Inverse Laplace Transform Involving a Step (Heaviside) Function

[cswall]

Hello,

I have a fairly straight forward question regarding an inverse laplace transform. The function follows along with the solution. The solution (provided in my text) has been confirmed by Maple; however, i cannot account for the (1/3) in the solution. Any help would be greatly appreciated; thanks in advance!

function to transform:
$$F(s)=\frac{e^{-2s}}{(s+2)*(s-1)}$$
for Maple: exp(-2*s)/((s+2)*(s-1))

solution:
$$f(t)=\frac{1}{3}*Heaviside(t-2)*(-e^{-2t+4}+e^{t-2})$$
for Maple: (1/3)*Heaviside(t-2)*(-exp(-2*t+4)+exp(t-2))

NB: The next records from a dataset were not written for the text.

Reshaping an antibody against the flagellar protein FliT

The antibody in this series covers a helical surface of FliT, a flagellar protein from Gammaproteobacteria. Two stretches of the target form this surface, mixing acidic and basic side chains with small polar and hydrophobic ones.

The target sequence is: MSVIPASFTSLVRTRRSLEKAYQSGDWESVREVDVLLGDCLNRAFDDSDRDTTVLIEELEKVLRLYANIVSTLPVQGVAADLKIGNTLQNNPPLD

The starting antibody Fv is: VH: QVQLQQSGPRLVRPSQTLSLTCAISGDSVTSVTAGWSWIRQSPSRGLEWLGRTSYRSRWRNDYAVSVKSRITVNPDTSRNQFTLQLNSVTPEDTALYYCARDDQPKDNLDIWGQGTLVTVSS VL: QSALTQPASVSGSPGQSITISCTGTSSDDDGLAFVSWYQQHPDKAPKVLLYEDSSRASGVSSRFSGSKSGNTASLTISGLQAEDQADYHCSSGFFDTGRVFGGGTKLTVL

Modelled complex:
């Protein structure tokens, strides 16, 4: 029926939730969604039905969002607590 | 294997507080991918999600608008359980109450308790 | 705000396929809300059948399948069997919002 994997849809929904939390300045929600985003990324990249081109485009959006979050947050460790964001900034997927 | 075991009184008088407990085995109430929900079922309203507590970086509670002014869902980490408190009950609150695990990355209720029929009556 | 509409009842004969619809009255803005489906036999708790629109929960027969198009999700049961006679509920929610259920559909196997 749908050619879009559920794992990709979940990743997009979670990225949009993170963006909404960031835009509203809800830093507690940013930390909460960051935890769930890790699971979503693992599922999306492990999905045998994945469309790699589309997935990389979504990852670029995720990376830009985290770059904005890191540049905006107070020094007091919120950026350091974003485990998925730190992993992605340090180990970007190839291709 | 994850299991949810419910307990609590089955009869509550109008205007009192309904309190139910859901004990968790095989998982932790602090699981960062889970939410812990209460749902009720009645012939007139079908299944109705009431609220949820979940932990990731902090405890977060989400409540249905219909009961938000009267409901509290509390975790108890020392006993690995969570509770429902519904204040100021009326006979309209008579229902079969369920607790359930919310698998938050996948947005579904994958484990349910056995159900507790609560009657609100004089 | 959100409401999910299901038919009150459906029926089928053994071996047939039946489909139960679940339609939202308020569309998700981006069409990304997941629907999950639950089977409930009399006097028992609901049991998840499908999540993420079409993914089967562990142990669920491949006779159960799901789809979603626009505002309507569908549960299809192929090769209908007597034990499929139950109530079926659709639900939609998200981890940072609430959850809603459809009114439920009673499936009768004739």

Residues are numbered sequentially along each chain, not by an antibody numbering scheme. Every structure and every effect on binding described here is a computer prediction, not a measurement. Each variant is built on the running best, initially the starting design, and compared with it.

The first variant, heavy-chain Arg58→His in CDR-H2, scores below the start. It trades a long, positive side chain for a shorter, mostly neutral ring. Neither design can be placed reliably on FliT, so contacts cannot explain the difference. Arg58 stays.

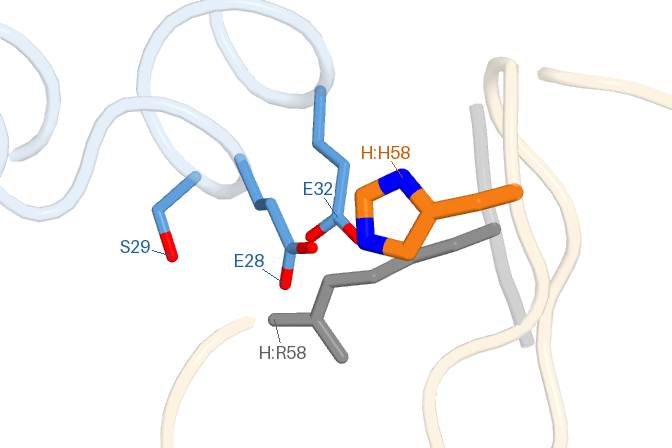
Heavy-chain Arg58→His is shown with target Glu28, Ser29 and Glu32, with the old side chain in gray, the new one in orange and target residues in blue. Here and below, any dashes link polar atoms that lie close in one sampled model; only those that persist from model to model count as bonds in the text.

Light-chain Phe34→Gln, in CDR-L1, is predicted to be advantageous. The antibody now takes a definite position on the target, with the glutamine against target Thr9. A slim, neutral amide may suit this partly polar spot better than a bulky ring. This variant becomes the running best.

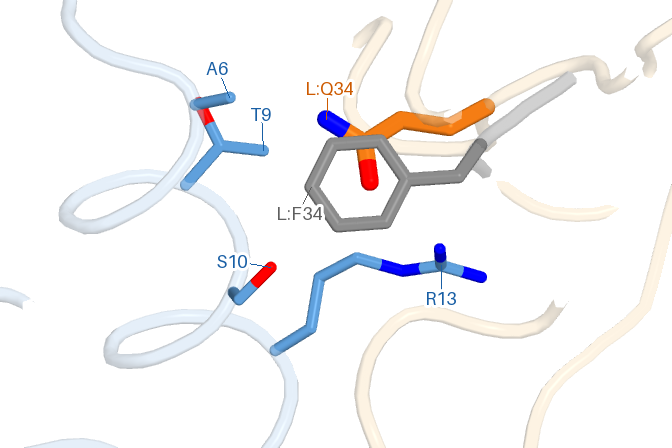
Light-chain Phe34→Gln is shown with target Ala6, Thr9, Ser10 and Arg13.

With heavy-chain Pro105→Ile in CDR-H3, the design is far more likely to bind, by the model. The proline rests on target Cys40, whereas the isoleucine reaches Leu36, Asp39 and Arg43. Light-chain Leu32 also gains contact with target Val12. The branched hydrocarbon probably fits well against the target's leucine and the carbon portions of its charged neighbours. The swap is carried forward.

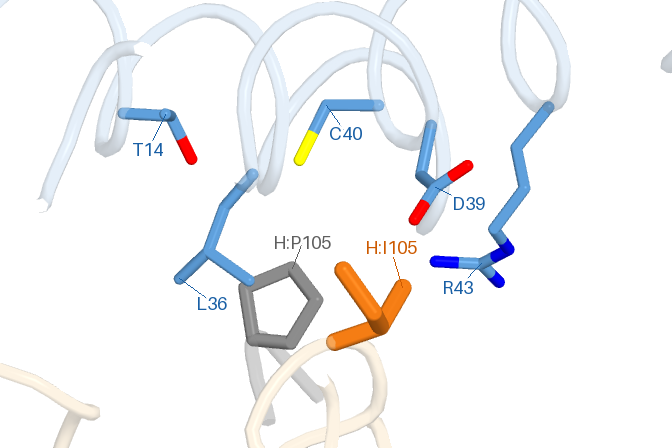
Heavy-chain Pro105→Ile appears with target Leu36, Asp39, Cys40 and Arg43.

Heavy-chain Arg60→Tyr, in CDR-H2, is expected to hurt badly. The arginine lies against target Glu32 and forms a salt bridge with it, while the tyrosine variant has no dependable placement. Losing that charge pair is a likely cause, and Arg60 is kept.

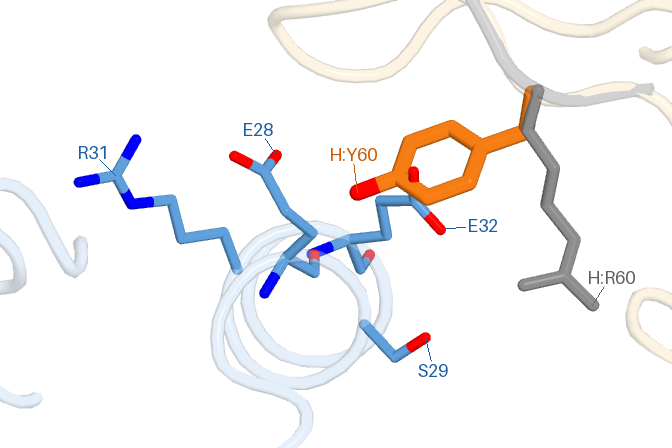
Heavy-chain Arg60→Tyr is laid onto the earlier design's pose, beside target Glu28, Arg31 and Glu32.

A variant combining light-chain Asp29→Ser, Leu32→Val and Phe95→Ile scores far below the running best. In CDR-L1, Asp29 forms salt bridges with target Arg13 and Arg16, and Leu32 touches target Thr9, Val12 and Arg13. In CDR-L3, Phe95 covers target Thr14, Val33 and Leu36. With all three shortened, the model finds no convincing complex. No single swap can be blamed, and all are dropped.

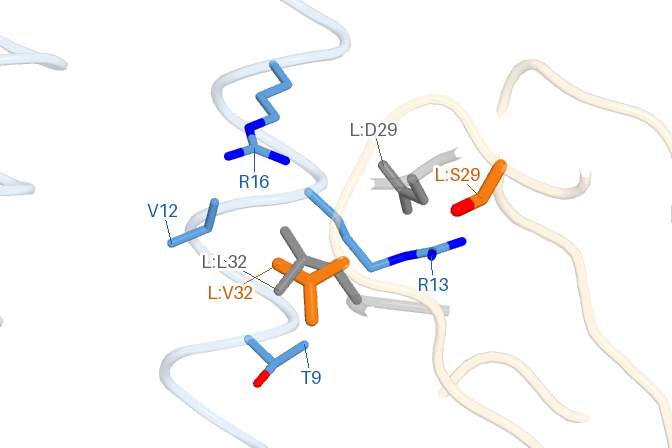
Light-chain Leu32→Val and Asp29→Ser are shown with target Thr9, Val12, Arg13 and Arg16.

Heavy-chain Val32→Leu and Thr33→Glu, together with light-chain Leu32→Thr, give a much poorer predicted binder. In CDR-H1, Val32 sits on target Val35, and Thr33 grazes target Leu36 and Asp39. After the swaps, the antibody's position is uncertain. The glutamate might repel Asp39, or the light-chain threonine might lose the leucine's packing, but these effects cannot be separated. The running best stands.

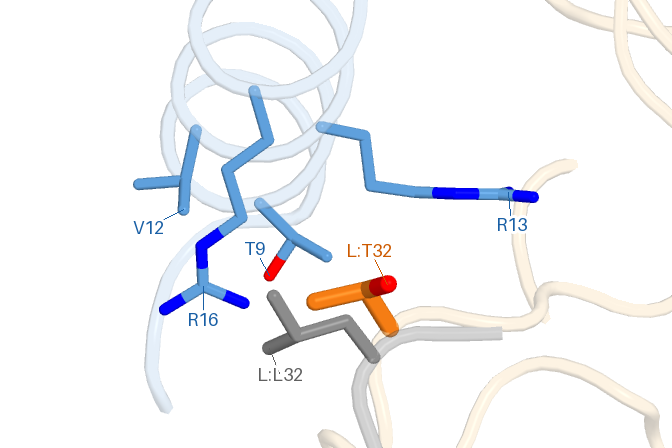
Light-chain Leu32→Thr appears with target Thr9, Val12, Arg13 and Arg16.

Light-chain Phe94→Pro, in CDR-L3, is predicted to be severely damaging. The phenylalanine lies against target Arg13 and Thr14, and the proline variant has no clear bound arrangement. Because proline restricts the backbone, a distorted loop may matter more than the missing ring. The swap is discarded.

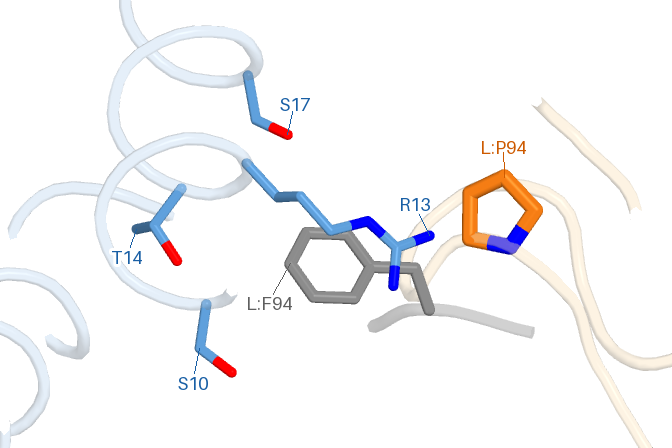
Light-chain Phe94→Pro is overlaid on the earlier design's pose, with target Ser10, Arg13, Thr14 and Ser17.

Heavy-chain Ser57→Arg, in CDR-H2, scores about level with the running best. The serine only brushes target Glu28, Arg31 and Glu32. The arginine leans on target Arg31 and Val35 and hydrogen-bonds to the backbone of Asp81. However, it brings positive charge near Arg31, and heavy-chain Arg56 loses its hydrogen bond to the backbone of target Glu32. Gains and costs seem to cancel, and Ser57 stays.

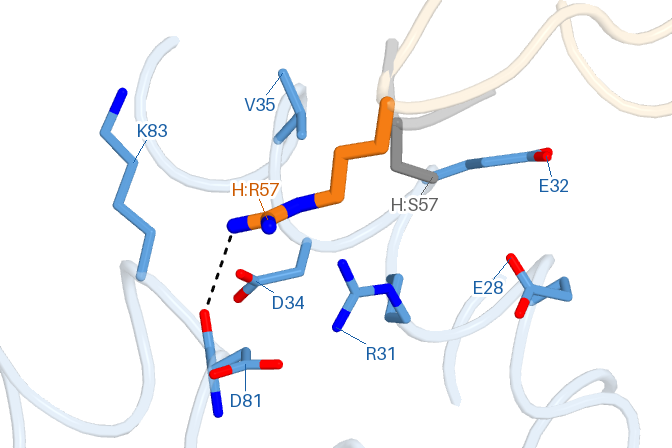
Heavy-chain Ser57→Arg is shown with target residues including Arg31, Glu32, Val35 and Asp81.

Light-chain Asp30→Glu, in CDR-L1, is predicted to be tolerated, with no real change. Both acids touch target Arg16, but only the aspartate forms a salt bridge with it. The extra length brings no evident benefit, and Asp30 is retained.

On a side note, this is my first post, and any suggestions regarding my formatting, etiquette, or topic selection would also be appreciated.

 

[rbj]

$$F(s) = \frac{e^{-2s}}{(s+2)(s-1)}$$

you need to think of it as

$$F(s) = e^{-2s} G(s)$$

where

$$G(s)=\frac{1}{(s+2)(s-1)} = \frac{-1/3}{s+2}+\frac{1/3}{s-1}$$

(i did the partial fraction expansion for you since it was so easy.)

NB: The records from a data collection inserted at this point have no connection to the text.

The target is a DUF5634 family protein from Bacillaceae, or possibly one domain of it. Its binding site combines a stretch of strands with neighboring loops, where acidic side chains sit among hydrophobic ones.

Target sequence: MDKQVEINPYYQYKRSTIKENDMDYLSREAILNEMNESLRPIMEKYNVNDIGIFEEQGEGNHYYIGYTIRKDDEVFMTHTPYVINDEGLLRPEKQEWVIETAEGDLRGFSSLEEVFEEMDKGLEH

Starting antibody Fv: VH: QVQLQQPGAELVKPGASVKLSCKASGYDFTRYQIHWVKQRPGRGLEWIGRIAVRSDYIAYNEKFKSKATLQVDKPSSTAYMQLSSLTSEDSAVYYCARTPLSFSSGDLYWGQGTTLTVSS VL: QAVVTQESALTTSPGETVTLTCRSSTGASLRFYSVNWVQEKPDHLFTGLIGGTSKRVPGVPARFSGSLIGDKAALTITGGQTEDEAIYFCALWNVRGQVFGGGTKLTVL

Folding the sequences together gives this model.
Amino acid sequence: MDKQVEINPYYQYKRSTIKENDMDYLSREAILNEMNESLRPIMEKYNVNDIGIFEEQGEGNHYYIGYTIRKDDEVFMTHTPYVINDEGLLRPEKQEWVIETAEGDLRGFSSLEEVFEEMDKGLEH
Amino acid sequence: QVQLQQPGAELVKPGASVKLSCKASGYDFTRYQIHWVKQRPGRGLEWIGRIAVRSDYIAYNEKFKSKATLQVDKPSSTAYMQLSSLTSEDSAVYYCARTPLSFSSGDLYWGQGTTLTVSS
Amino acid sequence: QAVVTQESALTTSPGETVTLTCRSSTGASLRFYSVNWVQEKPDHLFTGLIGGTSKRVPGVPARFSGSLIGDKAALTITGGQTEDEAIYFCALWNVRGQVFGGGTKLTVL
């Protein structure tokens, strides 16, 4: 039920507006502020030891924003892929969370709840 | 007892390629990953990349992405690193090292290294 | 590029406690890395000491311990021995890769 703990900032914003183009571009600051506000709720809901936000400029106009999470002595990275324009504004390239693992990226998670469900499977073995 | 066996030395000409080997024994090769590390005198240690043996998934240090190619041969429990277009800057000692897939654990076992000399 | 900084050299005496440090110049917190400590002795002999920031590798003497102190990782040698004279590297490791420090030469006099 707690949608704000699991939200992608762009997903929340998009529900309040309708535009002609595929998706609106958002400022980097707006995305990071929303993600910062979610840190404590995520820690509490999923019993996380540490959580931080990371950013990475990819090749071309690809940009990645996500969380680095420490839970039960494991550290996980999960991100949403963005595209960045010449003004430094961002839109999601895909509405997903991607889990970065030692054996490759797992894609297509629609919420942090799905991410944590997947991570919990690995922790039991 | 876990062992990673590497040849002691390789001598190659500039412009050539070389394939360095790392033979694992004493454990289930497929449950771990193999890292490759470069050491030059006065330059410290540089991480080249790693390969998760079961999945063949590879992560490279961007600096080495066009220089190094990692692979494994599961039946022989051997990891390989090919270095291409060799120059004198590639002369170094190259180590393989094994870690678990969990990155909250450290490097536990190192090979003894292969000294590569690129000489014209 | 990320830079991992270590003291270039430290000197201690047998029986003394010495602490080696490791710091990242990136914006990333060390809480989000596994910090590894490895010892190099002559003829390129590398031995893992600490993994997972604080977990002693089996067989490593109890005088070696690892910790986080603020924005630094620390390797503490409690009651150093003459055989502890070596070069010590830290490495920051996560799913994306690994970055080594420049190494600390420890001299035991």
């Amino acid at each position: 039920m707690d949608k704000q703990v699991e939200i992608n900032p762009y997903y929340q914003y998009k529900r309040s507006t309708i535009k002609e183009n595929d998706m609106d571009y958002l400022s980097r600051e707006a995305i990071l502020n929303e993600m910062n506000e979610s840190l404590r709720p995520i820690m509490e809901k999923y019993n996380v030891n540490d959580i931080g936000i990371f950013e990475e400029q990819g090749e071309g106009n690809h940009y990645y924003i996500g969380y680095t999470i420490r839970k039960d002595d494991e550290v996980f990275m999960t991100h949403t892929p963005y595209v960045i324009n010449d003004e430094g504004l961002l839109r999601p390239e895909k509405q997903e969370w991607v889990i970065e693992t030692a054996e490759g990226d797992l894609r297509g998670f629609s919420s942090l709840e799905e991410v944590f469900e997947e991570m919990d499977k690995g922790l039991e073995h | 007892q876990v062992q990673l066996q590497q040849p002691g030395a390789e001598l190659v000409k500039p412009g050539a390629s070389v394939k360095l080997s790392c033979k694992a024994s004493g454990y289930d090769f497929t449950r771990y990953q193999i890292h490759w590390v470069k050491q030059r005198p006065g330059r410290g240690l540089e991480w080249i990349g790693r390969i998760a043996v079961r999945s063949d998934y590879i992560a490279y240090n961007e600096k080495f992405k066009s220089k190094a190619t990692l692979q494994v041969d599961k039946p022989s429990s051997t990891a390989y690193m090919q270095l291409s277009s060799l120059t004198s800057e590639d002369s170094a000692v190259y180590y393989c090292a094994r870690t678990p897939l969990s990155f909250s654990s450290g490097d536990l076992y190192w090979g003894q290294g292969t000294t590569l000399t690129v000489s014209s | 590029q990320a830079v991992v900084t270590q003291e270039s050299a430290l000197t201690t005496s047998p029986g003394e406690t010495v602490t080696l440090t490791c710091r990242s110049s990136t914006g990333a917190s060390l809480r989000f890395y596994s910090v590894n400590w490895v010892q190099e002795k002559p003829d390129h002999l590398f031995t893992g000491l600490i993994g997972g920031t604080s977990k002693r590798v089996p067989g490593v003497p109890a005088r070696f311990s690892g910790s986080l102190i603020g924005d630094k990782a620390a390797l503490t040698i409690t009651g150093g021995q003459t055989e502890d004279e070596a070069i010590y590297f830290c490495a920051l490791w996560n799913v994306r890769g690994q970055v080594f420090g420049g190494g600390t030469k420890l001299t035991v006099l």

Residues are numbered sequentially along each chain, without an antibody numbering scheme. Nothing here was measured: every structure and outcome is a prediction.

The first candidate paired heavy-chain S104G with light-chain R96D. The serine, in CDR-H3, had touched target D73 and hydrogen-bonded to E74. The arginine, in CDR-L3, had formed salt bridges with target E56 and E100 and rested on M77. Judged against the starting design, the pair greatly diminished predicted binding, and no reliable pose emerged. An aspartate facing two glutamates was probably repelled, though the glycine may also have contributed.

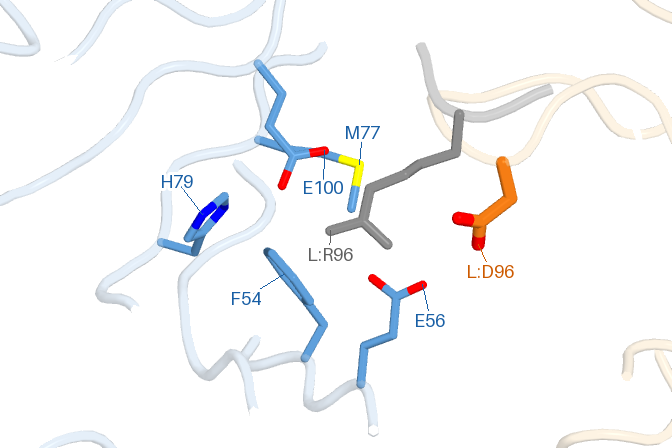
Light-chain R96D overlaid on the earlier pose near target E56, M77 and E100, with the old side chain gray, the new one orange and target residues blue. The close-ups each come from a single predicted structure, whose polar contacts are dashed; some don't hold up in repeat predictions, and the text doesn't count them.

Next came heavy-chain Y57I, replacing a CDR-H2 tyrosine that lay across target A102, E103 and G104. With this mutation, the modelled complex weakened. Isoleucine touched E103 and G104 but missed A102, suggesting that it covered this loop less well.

now, find out what the inverse L.T. of G(s) is (gonna be unstable or unbounded, but who cares?), then, knowing that intermediate result, tell us what multiplying e^-2s does to it.

 

[tacman]

Hello!

The inverse Laplace transform involving a step (Heaviside) function can be solved using the convolution theorem. In this problem, the function is F(s)=\frac{e^{-2s}}{(s+2)*(s-1)}, which can be rewritten as F(s)=\frac{1}{s+2}-\frac{1}{s-1}. Using the inverse Laplace transform, we get f(t)=e^{-2t}-e^{t}.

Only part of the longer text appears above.